Basıyor betonu büyük bir zevkle.
Ama yine de şunu merak etmeden duramıyorum; Menderes, Zorlu, Polatkan ve arkadaşlarının bir cunta rezilliği yüzünden hayatlarının en zor günlerini geçirdikleri yerde insanlar nasıl keyif yapacaklar?
Bunu nasıl içlerine sindirecekler?

Demet Akbağ ile işte hayatımız...

İstanbul Komedi Festivali önceki akşam Demet Akbağ’ın söyleşisiyle başladı. Demet Akbağ bizi, Cem Davran moderatörlüğünde kariyerini anlatan bir tura çıkardı.
Aslında anlattığı bizim hayatlarımızdı.
Önce tek kanallı günlerden iki kanallı hayata geçerken yaşadıklarımız ama en çok da ‘Bir Demet Tiyatro’ ile başlayan gençlik dönemlerimiz, sonrasında ise neredeyse hayatımın tüm farklı dönemlerini bana hatırlatan bir başka BKM işi.
Bütün bu işlerde de Demet Akbağ’ın katkısı yadsınamaz.
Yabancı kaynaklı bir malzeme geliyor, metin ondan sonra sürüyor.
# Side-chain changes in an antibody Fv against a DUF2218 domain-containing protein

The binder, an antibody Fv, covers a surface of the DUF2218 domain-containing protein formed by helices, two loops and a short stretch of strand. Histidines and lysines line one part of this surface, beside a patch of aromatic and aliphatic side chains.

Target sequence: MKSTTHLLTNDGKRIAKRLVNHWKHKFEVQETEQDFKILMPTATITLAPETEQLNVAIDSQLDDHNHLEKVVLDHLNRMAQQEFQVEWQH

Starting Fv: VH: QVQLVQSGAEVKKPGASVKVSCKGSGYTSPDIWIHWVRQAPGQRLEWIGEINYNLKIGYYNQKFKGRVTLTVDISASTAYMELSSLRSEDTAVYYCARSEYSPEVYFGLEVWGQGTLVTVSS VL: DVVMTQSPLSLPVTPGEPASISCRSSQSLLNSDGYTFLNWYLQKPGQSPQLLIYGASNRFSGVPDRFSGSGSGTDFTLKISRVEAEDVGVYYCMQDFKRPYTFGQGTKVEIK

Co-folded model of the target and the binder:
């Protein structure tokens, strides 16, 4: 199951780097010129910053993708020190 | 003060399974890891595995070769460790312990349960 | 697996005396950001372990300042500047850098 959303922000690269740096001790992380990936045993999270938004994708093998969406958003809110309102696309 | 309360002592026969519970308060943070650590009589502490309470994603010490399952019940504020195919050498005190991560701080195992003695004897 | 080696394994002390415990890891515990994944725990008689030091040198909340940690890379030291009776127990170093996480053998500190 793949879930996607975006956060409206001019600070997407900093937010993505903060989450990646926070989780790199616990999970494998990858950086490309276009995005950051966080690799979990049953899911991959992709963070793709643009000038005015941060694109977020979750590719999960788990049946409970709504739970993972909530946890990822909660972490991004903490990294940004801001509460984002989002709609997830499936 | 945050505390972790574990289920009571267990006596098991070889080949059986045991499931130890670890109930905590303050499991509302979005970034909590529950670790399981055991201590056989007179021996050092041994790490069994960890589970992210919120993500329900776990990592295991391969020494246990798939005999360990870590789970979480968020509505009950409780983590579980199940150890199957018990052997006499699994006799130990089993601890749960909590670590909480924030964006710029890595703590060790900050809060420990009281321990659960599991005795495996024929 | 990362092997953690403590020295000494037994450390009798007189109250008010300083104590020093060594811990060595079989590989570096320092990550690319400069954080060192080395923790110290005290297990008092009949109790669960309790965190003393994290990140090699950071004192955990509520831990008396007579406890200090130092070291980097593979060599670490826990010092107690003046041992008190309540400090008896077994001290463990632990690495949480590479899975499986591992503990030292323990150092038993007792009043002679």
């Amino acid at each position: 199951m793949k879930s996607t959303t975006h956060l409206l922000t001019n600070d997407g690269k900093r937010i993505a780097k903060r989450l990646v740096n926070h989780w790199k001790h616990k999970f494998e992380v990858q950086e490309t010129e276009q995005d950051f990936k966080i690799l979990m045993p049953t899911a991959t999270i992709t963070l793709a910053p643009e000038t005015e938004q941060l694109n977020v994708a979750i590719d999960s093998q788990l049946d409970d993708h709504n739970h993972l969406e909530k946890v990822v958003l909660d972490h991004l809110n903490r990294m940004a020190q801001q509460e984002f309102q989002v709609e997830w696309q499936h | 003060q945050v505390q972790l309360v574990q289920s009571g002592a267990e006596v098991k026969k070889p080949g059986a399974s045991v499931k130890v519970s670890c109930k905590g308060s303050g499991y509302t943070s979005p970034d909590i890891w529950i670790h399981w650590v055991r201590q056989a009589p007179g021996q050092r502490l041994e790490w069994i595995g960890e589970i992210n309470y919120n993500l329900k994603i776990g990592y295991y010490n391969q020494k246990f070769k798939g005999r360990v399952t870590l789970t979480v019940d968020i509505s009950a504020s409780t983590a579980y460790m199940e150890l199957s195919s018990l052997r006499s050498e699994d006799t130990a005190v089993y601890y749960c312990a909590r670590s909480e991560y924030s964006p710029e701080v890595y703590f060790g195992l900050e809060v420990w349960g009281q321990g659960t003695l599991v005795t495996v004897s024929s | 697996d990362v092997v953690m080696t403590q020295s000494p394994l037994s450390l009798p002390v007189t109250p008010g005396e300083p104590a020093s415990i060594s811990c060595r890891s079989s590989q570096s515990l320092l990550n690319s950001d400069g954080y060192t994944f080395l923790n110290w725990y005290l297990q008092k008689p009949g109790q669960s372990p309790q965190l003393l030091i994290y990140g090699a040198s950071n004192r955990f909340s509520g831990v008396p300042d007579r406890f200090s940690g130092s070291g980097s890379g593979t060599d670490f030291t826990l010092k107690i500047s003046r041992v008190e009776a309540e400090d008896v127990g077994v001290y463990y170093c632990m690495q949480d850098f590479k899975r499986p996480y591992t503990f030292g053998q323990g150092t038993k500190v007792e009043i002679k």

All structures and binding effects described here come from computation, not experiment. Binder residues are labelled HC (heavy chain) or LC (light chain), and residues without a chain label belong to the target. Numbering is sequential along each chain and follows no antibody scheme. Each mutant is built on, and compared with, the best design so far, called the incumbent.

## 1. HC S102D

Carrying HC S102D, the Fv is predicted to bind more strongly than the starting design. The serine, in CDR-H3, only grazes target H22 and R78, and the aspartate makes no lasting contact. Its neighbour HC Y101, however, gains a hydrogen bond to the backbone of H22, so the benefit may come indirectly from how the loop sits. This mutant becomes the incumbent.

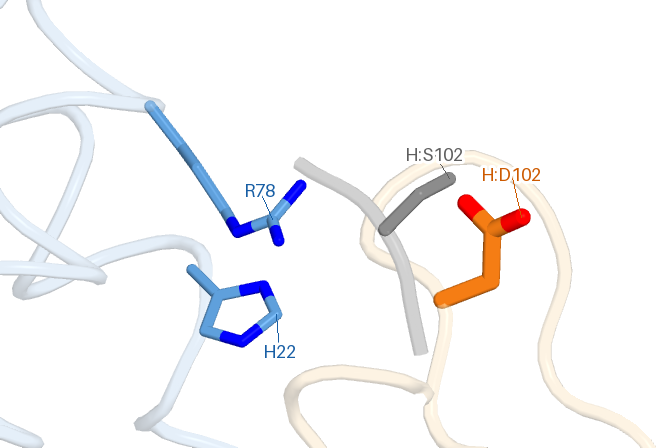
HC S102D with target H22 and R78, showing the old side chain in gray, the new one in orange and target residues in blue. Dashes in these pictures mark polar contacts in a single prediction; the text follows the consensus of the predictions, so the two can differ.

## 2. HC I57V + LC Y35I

Tabii ki Yılmaz Erdoğan’ın dehası ve çok büyük kalabalıklarda karşılık bulan komedi yeteneğinin de büyük payı var bu işlerin başarısında ama bu bir takım işiyse, Demet Akbağ bu takımın iki as oyuncusundan biri.
Benim açımdan bu biraz da buruk bir karşılaşmaydı. Demet Akbağ’ın sahneye ilk çıktığı an yaşadığı ve gözlerinde gördüğümüz özlem duygusu tatsızdı. Tam 12 yıl sonra ilk kez çıkmış BKM’nin tiyatro sahnesine. Ve o ne kadar özlem doluysa seyirci de o kadar özlemişti Akbağ’ı…
Yılmaz Erdoğan metinleriyle hayat bulmasına alıştığımız tiyatro oyunculuğu, Yılmaz sinema sevdasına yönelince öksüz kalmıştı.
Bilemiyorum hâlâ bir oluru var mı ama ikisini yeniden bir Yılmaz Erdoğan oyununda görmeyi çok isterim. Tabi ki son on iki yılda benim de kendi adıma tiyatro zevkim çok değişti. Ama o çok sevdiğim dille yeniden doksanlı yıllara dönme fikri çok iyi geliyor.
Yine de Demet Akbağ’ın tiyatro ve sinema kariyerine ilk elden tanık olduğum için kendimi çok şanslı hissediyorum. İyi ki varlar ve iyi ki bize hayatımızın o en güzel günlerinde gülümseterek eşlik etmişler. Umarım son bir kez daha bize bu keyfi yaşatırlar.